### GIVEN DATA
•••
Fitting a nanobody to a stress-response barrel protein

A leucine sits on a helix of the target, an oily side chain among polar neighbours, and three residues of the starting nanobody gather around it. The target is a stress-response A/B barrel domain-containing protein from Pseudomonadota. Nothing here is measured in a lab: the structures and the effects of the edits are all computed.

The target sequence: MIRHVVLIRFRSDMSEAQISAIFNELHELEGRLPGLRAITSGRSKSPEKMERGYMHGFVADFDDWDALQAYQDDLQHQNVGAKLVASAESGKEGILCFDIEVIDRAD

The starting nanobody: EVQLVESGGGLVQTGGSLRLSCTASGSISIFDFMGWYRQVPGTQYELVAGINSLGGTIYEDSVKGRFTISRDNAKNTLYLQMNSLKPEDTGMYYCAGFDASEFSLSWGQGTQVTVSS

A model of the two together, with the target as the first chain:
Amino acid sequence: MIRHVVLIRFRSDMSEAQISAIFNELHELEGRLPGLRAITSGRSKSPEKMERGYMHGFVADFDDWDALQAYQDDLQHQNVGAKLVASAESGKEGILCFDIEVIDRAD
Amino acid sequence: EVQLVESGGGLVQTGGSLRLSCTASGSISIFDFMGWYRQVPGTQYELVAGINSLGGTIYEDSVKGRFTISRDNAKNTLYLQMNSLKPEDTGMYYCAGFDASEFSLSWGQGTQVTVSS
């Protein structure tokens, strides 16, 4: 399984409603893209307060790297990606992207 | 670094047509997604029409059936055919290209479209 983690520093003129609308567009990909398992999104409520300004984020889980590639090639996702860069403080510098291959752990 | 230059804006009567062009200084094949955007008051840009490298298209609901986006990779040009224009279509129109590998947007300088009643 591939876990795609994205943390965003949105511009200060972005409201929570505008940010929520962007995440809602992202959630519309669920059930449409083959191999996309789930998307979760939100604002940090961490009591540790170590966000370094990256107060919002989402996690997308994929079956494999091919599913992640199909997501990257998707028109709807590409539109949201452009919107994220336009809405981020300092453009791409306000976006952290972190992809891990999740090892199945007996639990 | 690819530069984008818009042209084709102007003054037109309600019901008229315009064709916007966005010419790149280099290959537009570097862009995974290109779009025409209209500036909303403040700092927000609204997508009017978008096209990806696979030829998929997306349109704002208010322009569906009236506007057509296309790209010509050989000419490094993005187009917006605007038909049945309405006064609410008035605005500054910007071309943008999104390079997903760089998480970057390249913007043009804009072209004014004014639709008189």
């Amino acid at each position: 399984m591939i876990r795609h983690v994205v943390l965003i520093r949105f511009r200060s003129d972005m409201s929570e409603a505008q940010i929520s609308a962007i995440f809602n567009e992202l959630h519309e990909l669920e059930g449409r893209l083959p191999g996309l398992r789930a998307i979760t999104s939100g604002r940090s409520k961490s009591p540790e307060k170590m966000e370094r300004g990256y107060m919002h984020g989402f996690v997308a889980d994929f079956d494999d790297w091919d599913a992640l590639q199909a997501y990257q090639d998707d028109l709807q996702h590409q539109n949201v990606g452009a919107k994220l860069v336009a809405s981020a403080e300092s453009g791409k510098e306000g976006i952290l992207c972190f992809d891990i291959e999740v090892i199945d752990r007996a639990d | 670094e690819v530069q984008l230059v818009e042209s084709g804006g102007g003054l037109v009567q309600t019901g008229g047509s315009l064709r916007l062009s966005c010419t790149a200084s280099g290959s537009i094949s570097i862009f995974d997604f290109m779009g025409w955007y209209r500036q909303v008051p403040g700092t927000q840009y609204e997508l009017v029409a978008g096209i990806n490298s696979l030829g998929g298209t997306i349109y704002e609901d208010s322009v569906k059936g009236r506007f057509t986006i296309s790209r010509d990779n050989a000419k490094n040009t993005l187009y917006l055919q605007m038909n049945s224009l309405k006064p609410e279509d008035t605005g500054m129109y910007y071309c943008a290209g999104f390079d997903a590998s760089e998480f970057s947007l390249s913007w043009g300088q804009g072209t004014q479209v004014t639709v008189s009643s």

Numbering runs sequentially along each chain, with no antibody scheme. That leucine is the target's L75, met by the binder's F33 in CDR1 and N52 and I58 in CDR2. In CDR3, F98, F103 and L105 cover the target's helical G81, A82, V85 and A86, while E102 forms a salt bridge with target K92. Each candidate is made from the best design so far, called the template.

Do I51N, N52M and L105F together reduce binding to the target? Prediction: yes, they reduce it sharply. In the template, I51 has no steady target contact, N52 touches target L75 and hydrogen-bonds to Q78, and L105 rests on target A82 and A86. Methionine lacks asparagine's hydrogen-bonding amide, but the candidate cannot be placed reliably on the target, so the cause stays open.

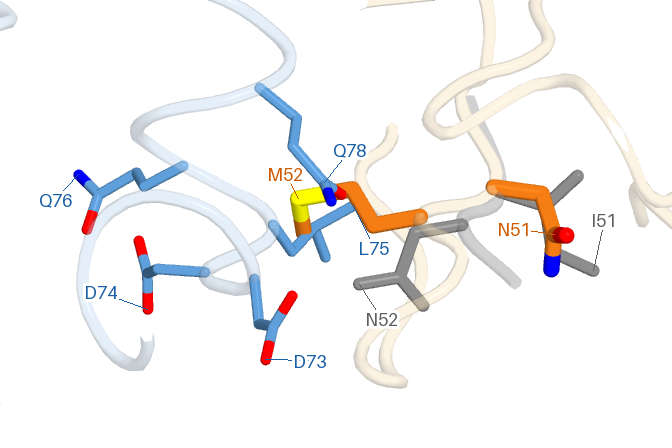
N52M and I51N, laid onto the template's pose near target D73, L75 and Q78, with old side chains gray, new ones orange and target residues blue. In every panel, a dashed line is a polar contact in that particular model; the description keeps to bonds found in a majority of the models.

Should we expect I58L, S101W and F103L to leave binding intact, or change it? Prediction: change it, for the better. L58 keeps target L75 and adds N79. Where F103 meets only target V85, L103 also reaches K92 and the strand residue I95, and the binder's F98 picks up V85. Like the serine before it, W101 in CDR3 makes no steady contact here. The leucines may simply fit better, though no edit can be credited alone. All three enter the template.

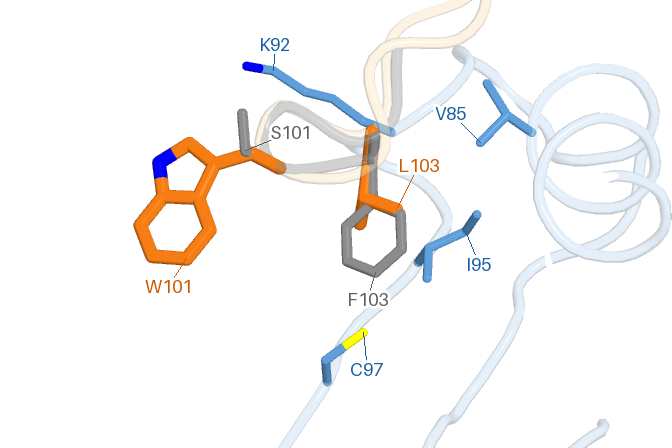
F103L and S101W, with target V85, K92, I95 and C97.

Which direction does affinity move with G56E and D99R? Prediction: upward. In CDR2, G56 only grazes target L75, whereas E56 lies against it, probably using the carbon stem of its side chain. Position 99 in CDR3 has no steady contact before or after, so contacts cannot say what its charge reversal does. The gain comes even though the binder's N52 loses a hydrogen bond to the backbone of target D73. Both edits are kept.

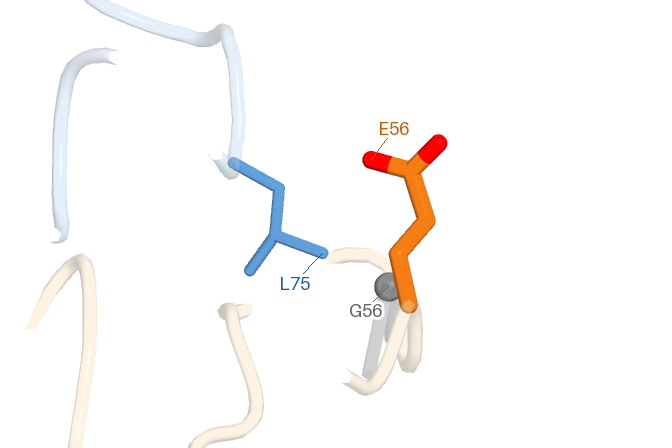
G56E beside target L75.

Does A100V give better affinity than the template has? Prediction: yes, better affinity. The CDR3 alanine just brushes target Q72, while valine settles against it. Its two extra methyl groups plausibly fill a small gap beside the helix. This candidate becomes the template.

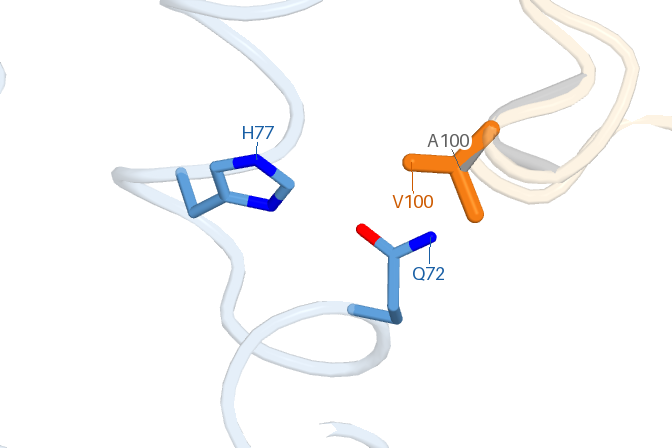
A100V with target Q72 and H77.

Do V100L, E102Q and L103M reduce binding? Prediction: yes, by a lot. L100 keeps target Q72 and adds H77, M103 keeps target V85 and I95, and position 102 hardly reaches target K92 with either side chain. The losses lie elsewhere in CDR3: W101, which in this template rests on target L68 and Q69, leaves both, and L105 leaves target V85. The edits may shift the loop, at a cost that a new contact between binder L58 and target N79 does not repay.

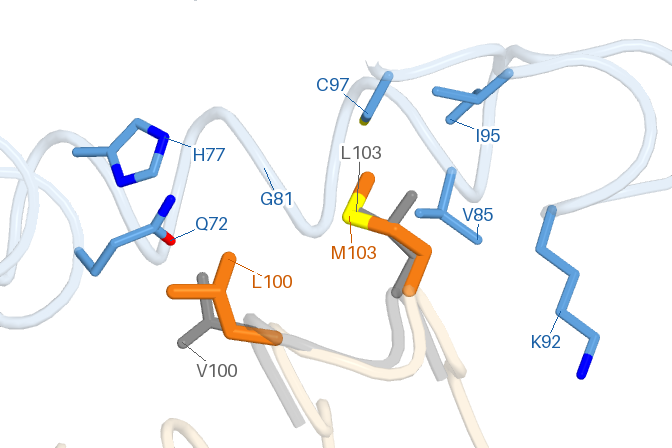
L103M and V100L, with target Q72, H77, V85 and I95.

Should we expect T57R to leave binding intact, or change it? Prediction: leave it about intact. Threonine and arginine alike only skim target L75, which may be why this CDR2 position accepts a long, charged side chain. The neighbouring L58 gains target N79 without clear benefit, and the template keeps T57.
•••
### TRY IT
Print all the material above exactly, and drop the images.

### SOLUTION
Fitting a nanobody to a stress-response barrel protein

A leucine sits on a helix of the target, an oily side chain among polar neighbours, and three residues of the starting nanobody gather around it. The target is a stress-response A/B barrel domain-containing protein from Pseudomonadota. Nothing here is measured in a lab: the structures and the effects of the edits are all computed.

The target sequence: MIRHVVLIRFRSDMSEAQISAIFNELHELEGRLPGLRAITSGRSKSPEKMERGYMHGFVADFDDWDALQAYQDDLQHQNVGAKLVASAESGKEGILCFDIEVIDRAD

The starting nanobody: EVQLVESGGGLVQTGGSLRLSCTASGSISIFDFMGWYRQVPGTQYELVAGINSLGGTIYEDSVKGRFTISRDNAKNTLYLQMNSLKPEDTGMYYCAGFDASEFSLSWGQGTQVTVSS

A model of the two together, with the target as the first chain:
Amino acid sequence: MIRHVVLIRFRSDMSEAQISAIFNELHELEGRLPGLRAITSGRSKSPEKMERGYMHGFVADFDDWDALQAYQDDLQHQNVGAKLVASAESGKEGILCFDIEVIDRAD
Amino acid sequence: EVQLVESGGGLVQTGGSLRLSCTASGSISIFDFMGWYRQVPGTQYELVAGINSLGGTIYEDSVKGRFTISRDNAKNTLYLQMNSLKPEDTGMYYCAGFDASEFSLSWGQGTQVTVSS
């Protein structure tokens, strides 16, 4: 399984409603893209307060790297990606992207 | 670094047509997604029409059936055919290209479209 983690520093003129609308567009990909398992999104409520300004984020889980590639090639996702860069403080510098291959752990 | 230059804006009567062009200084094949955007008051840009490298298209609901986006990779040009224009279509129109590998947007300088009643 591939876990795609994205943390965003949105511009200060972005409201929570505008940010929520962007995440809602992202959630519309669920059930449409083959191999996309789930998307979760939100604002940090961490009591540790170590966000370094990256107060919002989402996690997308994929079956494999091919599913992640199909997501990257998707028109709807590409539109949201452009919107994220336009809405981020300092453009791409306000976006952290972190992809891990999740090892199945007996639990 | 690819530069984008818009042209084709102007003054037109309600019901008229315009064709916007966005010419790149280099290959537009570097862009995974290109779009025409209209500036909303403040700092927000609204997508009017978008096209990806696979030829998929997306349109704002208010322009569906009236506007057509296309790209010509050989000419490094993005187009917006605007038909049945309405006064609410008035605005500054910007071309943008999104390079997903760089998480970057390249913007043009804009072209004014004014639709008189």
């Amino acid at each position: 399984m591939i876990r795609h983690v994205v943390l965003i520093r949105f511009r200060s003129d972005m409201s929570e409603a505008q940010i929520s609308a962007i995440f809602n567009e992202l959630h519309e990909l669920e059930g449409r893209l083959p191999g996309l398992r789930a998307i979760t999104s939100g604002r940090s409520k961490s009591p540790e307060k170590m966000e370094r300004g990256y107060m919002h984020g989402f996690v997308a889980d994929f079956d494999d790297w091919d599913a992640l590639q199909a997501y990257q090639d998707d028109l709807q996702h590409q539109n949201v990606g452009a919107k994220l860069v336009a809405s981020a403080e300092s453009g791409k510098e306000g976006i952290l992207c972190f992809d891990i291959e999740v090892i199945d752990r007996a639990d | 670094e690819v530069q984008l230059v818009e042209s084709g804006g102007g003054l037109v009567q309600t019901g008229g047509s315009l064709r916007l062009s966005c010419t790149a200084s280099g290959s537009i094949s570097i862009f995974d997604f290109m779009g025409w955007y209209r500036q909303v008051p403040g700092t927000q840009y609204e997508l009017v029409a978008g096209i990806n490298s696979l030829g998929g298209t997306i349109y704002e609901d208010s322009v569906k059936g009236r506007f057509t986006i296309s790209r010509d990779n050989a000419k490094n040009t993005l187009y917006l055919q605007m038909n049945s224009l309405k006064p609410e279509d008035t605005g500054m129109y910007y071309c943008a290209g999104f390079d997903a590998s760089e998480f970057s947007l390249s913007w043009g300088q804009g072209t004014q479209v004014t639709v008189s009643s």

Numbering runs sequentially along each chain, with no antibody scheme. That leucine is the target's L75, met by the binder's F33 in CDR1 and N52 and I58 in CDR2. In CDR3, F98, F103 and L105 cover the target's helical G81, A82, V85 and A86, while E102 forms a salt bridge with target K92. Each candidate is made from the best design so far, called the template.

Do I51N, N52M and L105F together reduce binding to the target? Prediction: yes, they reduce it sharply. In the template, I51 has no steady target contact, N52 touches target L75 and hydrogen-bonds to Q78, and L105 rests on target A82 and A86. Methionine lacks asparagine's hydrogen-bonding amide, but the candidate cannot be placed reliably on the target, so the cause stays open.

N52M and I51N, laid onto the template's pose near target D73, L75 and Q78, with old side chains gray, new ones orange and target residues blue. In every panel, a dashed line is a polar contact in that particular model; the description keeps to bonds found in a majority of the models.

Should we expect I58L, S101W and F103L to leave binding intact, or change it? Prediction: change it, for the better. L58 keeps target L75 and adds N79. Where F103 meets only target V85, L103 also reaches K92 and the strand residue I95, and the binder's F98 picks up V85. Like the serine before it, W101 in CDR3 makes no steady contact here. The leucines may simply fit better, though no edit can be credited alone. All three enter the template.

F103L and S101W, with target V85, K92, I95 and C97.

Which direction does affinity move with G56E and D99R? Prediction: upward. In CDR2, G56 only grazes target L75, whereas E56 lies against it, probably using the carbon stem of its side chain. Position 99 in CDR3 has no steady contact before or after, so contacts cannot say what its charge reversal does. The gain comes even though the binder's N52 loses a hydrogen bond to the backbone of target D73. Both edits are kept.

G56E beside target L75.

Does A100V give better affinity than the template has? Prediction: yes, better affinity. The CDR3 alanine just brushes target Q72, while valine settles against it. Its two extra methyl groups plausibly fill a small gap beside the helix. This candidate becomes the template.

A100V with target Q72 and H77.

Do V100L, E102Q and L103M reduce binding? Prediction: yes, by a lot. L100 keeps target Q72 and adds H77, M103 keeps target V85 and I95, and position 102 hardly reaches target K92 with either side chain. The losses lie elsewhere in CDR3: W101, which in this template rests on target L68 and Q69, leaves both, and L105 leaves target V85. The edits may shift the loop, at a cost that a new contact between binder L58 and target N79 does not repay.

L103M and V100L, with target Q72, H77, V85 and I95.

Should we expect T57R to leave binding intact, or change it? Prediction: leave it about intact. Threonine and arginine alike only skim target L75, which may be why this CDR2 position accepts a long, charged side chain. The neighbouring L58 gains target N79 without clear benefit, and the template keeps T57.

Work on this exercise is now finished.